**TASK TO CARRY OUT**. The number of lines holding "only" is all you should give; count them in the records below.

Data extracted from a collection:
========

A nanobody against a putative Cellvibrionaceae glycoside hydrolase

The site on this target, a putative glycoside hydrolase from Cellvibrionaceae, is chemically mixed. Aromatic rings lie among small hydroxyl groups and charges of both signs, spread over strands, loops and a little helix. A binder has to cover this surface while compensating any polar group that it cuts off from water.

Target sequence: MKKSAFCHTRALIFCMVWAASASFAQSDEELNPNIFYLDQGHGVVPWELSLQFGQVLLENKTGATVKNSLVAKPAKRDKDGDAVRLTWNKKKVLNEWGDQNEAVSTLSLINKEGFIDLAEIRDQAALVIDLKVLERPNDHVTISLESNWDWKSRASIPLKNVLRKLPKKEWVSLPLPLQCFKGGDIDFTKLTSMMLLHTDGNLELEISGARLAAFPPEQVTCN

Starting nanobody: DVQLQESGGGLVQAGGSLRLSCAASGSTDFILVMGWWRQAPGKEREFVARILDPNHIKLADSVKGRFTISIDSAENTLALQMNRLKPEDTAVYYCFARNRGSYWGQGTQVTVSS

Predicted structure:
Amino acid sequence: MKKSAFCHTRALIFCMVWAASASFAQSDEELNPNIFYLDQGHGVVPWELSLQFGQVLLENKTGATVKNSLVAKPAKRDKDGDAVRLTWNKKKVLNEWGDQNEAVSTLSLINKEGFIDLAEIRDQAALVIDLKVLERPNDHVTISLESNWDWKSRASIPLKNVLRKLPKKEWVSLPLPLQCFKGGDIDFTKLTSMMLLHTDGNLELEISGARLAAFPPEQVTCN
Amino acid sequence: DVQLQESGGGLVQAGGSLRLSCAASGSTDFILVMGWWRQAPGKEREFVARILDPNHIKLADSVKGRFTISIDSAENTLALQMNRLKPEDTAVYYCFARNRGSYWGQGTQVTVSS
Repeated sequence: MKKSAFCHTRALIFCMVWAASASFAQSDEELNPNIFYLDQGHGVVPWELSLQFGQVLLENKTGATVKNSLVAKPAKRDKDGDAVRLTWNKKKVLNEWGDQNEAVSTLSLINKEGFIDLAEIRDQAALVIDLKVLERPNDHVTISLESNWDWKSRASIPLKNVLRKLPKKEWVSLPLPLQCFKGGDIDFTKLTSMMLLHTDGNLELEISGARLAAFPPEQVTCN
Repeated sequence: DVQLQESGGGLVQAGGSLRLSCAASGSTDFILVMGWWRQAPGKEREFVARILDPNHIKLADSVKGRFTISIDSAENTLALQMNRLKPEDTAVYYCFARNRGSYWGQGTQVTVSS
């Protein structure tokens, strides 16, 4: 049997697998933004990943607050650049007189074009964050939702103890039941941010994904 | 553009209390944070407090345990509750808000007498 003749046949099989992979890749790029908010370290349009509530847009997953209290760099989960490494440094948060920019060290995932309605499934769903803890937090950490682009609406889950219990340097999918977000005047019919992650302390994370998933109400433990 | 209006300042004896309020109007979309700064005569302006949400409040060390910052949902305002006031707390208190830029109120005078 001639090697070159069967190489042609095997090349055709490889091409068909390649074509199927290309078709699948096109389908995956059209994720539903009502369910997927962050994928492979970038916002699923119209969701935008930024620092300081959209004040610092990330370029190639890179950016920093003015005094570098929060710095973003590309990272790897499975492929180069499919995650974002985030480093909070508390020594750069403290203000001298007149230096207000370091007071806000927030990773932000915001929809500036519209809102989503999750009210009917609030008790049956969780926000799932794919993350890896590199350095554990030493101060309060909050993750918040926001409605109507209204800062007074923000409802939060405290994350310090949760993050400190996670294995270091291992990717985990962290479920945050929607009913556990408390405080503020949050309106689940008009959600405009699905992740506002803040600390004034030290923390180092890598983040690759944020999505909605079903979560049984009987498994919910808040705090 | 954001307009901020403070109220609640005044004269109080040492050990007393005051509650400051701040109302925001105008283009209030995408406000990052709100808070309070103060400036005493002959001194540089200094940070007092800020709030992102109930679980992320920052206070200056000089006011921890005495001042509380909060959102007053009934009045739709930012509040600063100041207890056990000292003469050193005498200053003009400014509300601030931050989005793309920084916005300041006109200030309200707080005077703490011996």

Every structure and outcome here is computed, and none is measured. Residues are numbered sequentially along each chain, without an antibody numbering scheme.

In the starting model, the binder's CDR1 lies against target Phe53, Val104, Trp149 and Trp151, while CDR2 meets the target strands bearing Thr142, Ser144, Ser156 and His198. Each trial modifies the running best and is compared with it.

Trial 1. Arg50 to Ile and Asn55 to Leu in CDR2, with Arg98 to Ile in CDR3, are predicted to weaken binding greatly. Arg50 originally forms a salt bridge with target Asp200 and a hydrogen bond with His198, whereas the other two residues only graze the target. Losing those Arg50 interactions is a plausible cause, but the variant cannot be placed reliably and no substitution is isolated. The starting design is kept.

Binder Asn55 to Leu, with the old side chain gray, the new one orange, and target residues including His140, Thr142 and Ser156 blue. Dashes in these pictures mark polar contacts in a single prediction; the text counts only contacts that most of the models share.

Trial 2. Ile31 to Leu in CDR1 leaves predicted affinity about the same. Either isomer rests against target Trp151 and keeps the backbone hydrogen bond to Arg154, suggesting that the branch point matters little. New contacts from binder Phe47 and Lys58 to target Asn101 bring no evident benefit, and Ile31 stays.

========

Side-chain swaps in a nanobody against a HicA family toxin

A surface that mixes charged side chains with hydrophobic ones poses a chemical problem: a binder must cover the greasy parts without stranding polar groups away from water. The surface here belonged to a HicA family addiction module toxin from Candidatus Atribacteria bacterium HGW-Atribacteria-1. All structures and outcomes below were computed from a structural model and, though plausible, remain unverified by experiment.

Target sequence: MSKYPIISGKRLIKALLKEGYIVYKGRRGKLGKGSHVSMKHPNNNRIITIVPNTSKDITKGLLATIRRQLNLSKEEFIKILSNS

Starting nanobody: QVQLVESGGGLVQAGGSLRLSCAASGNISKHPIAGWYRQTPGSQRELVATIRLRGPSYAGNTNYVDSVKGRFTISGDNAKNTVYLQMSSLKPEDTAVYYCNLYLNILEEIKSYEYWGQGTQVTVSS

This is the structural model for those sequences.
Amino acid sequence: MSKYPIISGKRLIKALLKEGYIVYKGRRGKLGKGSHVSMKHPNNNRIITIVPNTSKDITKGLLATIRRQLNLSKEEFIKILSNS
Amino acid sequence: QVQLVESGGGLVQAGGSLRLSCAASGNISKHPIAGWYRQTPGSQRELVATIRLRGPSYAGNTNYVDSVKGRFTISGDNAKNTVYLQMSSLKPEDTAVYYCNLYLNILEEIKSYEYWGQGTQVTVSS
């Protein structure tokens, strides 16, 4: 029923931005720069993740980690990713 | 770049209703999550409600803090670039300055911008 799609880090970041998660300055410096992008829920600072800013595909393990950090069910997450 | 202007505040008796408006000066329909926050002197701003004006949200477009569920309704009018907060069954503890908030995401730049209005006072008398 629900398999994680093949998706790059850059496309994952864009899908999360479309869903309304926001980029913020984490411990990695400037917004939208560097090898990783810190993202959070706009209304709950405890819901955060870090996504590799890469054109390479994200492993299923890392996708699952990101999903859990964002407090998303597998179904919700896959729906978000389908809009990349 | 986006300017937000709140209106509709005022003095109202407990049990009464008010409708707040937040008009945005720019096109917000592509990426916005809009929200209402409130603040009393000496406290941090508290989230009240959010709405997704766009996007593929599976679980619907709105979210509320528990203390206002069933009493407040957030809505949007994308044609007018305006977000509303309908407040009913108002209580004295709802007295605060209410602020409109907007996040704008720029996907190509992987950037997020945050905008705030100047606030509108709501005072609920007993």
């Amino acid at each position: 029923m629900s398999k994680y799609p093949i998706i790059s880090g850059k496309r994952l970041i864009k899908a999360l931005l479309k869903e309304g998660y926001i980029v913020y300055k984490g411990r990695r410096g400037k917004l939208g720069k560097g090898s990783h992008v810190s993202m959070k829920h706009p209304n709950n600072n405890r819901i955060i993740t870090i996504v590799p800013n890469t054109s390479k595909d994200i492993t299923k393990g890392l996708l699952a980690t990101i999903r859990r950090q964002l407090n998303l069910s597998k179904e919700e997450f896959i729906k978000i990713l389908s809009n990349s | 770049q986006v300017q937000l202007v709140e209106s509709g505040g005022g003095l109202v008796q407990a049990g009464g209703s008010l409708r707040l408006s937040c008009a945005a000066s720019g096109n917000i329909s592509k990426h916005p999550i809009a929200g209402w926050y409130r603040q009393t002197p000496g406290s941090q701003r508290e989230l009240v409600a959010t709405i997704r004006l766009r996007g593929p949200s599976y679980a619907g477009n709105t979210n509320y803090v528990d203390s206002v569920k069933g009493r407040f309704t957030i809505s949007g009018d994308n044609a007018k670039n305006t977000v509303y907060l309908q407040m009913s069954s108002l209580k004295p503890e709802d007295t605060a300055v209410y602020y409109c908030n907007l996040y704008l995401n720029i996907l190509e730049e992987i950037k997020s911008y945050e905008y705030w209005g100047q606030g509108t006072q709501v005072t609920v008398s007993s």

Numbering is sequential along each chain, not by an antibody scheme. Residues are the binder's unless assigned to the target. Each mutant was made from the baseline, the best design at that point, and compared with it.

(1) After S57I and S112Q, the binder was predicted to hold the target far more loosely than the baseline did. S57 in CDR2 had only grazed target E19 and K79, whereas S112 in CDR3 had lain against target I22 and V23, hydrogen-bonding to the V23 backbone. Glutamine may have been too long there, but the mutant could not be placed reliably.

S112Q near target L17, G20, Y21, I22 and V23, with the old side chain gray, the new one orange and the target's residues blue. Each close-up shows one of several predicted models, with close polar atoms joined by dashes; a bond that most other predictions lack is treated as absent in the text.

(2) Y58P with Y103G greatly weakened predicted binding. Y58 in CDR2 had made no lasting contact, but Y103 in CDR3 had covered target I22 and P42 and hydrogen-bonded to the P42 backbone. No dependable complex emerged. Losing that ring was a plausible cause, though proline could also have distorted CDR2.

========

**SOLUTION FOR THIS TASK**. 3